• **What is being asked**
In the listing below, find the line containing "Colleague: Predicted affinity decreases sharply, and" and the line containing "Scientist: And threonine". Repeat exactly those two lines and every line between them, nothing more.

• **Data provided**
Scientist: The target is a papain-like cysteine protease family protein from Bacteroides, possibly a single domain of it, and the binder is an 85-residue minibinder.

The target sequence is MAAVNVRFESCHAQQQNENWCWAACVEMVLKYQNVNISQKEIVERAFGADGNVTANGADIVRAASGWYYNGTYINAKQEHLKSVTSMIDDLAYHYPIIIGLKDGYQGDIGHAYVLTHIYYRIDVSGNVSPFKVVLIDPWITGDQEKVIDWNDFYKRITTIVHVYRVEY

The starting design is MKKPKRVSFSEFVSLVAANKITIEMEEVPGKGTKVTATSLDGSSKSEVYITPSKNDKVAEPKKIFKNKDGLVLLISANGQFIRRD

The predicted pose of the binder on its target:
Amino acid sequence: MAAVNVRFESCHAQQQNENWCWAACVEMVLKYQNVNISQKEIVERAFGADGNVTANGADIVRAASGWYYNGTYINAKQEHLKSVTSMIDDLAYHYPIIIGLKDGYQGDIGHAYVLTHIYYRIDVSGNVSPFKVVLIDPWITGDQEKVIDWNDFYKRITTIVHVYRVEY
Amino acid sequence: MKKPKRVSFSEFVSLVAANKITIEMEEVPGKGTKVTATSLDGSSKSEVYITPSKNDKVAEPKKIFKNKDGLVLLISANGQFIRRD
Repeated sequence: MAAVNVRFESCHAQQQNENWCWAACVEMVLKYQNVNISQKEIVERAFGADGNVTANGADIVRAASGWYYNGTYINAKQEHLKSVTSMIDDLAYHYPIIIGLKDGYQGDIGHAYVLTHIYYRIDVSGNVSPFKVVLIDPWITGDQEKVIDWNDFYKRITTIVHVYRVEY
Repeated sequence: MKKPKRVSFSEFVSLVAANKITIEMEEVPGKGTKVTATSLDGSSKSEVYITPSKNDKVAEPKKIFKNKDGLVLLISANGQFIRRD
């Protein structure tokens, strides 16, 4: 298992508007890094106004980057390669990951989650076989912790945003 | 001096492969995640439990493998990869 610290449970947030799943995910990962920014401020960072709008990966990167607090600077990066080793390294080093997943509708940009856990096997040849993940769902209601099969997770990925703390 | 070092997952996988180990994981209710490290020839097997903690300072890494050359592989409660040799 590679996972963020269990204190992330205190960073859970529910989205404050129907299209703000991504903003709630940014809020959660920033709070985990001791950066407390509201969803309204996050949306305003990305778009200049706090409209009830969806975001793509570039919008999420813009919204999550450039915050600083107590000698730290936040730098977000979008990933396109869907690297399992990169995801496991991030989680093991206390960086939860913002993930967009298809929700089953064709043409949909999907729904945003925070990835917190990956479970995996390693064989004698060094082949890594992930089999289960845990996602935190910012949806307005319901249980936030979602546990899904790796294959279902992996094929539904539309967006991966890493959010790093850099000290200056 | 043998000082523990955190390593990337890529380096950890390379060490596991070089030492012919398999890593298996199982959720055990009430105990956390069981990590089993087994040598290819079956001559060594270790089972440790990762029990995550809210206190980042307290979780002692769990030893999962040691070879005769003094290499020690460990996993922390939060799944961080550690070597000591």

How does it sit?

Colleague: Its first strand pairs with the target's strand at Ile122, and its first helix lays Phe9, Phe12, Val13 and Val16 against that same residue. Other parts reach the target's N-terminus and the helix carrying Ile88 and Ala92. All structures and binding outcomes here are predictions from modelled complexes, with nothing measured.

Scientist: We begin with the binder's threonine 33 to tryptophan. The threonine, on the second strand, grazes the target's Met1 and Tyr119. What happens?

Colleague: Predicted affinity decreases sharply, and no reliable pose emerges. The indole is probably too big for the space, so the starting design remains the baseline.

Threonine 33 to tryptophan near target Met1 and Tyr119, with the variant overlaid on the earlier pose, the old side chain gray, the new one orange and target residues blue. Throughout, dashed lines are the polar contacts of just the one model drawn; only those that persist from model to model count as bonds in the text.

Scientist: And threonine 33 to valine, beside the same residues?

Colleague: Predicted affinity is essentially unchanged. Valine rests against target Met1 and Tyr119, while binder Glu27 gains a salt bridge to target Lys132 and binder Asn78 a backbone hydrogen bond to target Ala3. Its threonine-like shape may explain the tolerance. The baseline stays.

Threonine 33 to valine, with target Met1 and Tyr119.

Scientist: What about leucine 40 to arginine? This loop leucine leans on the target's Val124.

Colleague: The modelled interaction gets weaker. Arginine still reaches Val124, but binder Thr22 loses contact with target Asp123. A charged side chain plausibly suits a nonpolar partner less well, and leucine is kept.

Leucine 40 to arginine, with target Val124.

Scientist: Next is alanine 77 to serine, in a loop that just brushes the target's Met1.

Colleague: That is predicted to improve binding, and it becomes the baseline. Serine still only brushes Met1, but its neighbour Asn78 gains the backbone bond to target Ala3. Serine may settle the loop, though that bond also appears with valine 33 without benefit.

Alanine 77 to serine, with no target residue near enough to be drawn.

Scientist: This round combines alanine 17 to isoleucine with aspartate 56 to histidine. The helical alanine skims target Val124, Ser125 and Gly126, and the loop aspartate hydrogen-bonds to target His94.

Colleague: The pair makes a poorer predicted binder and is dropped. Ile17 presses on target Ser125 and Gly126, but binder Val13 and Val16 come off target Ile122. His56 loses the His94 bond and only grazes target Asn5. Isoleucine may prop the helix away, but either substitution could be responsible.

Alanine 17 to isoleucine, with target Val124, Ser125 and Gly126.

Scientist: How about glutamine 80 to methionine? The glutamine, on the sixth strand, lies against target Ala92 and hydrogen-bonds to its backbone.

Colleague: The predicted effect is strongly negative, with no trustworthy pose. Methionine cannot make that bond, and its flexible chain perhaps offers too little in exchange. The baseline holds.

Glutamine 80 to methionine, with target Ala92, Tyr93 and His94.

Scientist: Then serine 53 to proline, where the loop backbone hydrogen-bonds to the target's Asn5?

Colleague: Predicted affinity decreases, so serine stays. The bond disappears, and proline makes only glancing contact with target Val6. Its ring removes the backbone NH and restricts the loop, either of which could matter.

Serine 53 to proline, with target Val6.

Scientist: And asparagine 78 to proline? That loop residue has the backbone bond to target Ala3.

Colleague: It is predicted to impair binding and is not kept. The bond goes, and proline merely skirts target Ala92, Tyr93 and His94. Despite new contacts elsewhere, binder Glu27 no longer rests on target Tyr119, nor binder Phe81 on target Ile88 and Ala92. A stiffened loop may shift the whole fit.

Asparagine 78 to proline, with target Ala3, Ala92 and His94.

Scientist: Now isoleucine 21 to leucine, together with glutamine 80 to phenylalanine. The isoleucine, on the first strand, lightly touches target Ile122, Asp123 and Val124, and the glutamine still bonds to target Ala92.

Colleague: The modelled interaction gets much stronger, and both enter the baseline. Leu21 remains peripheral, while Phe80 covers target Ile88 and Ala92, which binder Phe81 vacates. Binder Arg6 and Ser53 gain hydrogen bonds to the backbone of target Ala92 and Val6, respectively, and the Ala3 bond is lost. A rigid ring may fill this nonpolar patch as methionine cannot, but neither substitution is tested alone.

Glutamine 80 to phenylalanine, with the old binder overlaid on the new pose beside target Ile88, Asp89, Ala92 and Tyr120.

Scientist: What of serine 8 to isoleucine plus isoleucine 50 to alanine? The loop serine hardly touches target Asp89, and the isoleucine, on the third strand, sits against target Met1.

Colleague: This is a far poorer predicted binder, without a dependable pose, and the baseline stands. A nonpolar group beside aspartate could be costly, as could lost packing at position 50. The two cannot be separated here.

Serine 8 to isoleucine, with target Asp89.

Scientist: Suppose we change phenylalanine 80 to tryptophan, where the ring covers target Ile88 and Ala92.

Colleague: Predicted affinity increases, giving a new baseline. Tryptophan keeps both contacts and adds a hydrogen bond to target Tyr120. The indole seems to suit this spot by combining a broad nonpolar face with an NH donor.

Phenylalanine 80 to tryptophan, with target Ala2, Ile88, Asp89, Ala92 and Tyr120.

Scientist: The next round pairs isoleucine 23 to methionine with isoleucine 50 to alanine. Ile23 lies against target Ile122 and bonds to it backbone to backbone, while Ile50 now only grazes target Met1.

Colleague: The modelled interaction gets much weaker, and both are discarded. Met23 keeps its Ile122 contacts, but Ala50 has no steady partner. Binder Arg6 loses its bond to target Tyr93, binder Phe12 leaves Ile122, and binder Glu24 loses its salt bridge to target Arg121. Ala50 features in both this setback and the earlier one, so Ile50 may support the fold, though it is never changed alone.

• **Result of the task**
Colleague: Predicted affinity decreases sharply, and no reliable pose emerges. The indole is probably too big for the space, so the starting design remains the baseline.

Threonine 33 to tryptophan near target Met1 and Tyr119, with the variant overlaid on the earlier pose, the old side chain gray, the new one orange and target residues blue. Throughout, dashed lines are the polar contacts of just the one model drawn; only those that persist from model to model count as bonds in the text.

Scientist: And threonine 33 to valine, beside the same residues?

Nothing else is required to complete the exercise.